Exercise brief:
Look over the entries below. Report how many lines hold the word "nanobody", and only that.

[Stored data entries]

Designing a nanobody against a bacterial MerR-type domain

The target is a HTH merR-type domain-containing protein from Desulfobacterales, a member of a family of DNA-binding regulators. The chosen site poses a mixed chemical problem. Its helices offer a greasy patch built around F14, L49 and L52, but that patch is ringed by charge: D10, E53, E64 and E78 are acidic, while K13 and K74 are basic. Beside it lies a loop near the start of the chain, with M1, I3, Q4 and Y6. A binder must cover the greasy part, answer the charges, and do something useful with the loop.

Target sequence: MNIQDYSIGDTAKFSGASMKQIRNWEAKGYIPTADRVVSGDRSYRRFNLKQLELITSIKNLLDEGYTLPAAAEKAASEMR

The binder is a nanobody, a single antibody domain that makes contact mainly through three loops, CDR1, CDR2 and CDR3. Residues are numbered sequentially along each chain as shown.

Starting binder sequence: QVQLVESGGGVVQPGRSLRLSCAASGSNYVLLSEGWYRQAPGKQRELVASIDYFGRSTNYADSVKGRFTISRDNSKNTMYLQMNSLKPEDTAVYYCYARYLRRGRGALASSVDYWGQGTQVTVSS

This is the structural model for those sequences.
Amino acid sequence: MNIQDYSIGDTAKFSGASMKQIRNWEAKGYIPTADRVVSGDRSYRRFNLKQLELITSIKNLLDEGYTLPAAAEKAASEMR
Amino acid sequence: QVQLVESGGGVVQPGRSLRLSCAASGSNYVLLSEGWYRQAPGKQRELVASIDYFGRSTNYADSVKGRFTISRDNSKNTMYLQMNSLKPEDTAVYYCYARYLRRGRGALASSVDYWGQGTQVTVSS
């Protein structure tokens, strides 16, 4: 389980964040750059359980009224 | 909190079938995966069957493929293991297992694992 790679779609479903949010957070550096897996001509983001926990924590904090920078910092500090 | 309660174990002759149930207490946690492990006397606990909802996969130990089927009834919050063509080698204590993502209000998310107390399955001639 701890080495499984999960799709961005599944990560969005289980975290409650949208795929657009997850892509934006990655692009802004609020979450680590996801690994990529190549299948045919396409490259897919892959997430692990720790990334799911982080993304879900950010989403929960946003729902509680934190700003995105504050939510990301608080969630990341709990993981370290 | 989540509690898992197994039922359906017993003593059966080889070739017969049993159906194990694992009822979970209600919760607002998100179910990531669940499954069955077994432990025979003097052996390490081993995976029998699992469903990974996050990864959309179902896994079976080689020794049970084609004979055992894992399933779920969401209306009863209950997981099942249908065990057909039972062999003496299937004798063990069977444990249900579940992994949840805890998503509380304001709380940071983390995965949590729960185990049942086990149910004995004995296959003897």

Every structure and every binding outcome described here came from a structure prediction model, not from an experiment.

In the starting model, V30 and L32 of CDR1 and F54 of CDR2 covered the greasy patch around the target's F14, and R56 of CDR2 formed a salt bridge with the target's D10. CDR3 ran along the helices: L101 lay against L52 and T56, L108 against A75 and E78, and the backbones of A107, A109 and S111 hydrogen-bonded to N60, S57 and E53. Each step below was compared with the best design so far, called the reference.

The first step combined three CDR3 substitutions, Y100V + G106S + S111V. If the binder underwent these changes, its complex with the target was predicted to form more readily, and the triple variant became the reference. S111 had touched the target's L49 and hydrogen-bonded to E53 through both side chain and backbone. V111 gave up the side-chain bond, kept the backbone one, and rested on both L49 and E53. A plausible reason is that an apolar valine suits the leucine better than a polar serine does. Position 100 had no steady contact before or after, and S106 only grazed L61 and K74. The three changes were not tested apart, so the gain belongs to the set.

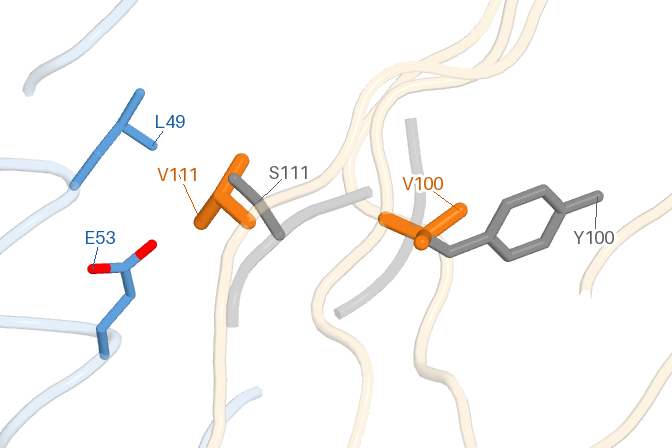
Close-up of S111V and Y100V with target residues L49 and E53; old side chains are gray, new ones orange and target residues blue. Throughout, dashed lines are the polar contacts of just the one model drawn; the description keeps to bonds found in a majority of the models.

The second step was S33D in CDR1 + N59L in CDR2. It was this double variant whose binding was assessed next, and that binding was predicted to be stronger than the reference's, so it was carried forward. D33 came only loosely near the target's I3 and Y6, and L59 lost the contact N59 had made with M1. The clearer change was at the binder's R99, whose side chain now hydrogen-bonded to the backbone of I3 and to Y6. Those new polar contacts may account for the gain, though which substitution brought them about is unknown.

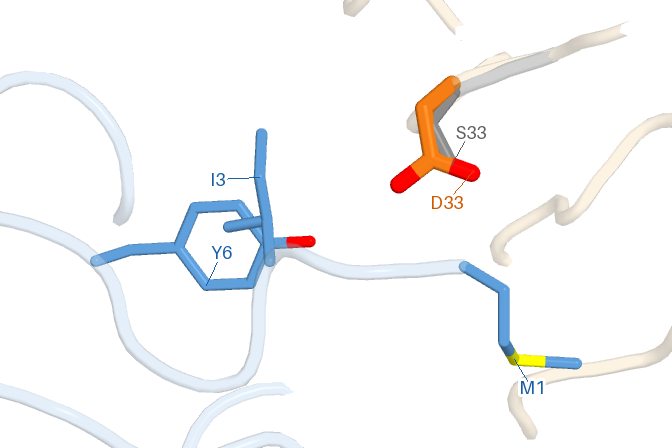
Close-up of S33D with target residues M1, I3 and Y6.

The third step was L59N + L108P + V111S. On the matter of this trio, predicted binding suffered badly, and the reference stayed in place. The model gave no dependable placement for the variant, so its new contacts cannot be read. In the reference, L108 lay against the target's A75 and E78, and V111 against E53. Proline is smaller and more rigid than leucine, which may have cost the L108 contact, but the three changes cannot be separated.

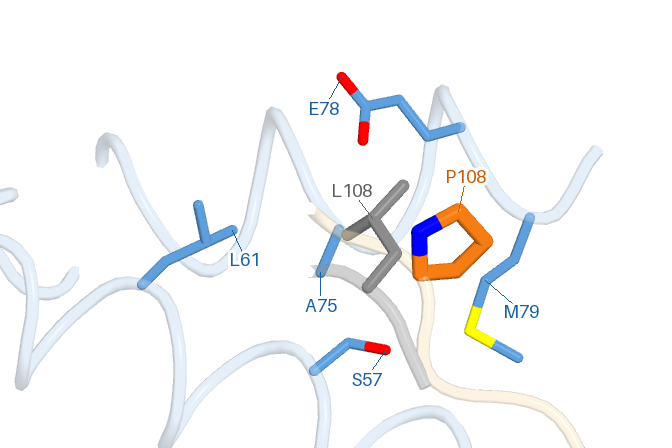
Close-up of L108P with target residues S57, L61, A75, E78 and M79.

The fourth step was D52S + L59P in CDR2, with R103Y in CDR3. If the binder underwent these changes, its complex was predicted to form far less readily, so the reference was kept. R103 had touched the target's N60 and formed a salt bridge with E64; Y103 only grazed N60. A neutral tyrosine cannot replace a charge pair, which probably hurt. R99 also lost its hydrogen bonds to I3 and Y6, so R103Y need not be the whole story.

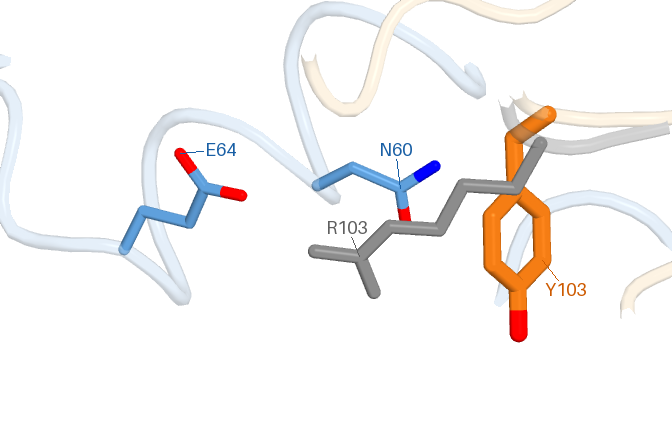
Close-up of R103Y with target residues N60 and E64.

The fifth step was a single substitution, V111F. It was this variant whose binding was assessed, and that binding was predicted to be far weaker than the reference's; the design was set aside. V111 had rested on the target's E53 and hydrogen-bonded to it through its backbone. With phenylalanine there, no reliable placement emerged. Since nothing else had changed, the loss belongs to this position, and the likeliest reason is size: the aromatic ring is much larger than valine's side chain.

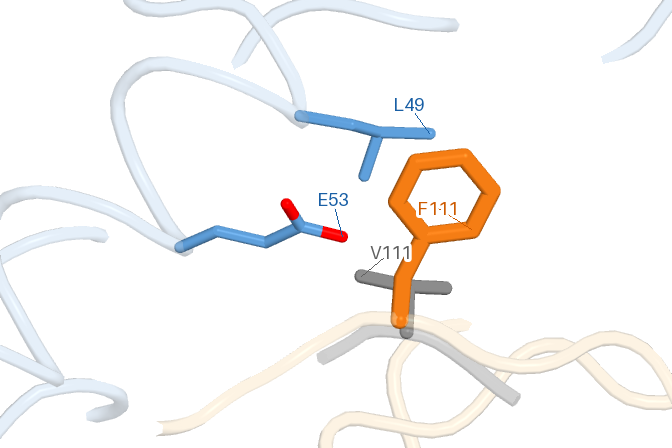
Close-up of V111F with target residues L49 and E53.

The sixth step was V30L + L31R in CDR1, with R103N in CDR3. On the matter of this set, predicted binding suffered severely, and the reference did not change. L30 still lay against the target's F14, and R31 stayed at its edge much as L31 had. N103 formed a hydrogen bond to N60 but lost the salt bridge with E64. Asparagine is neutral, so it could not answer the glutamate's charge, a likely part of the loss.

Task answer:
2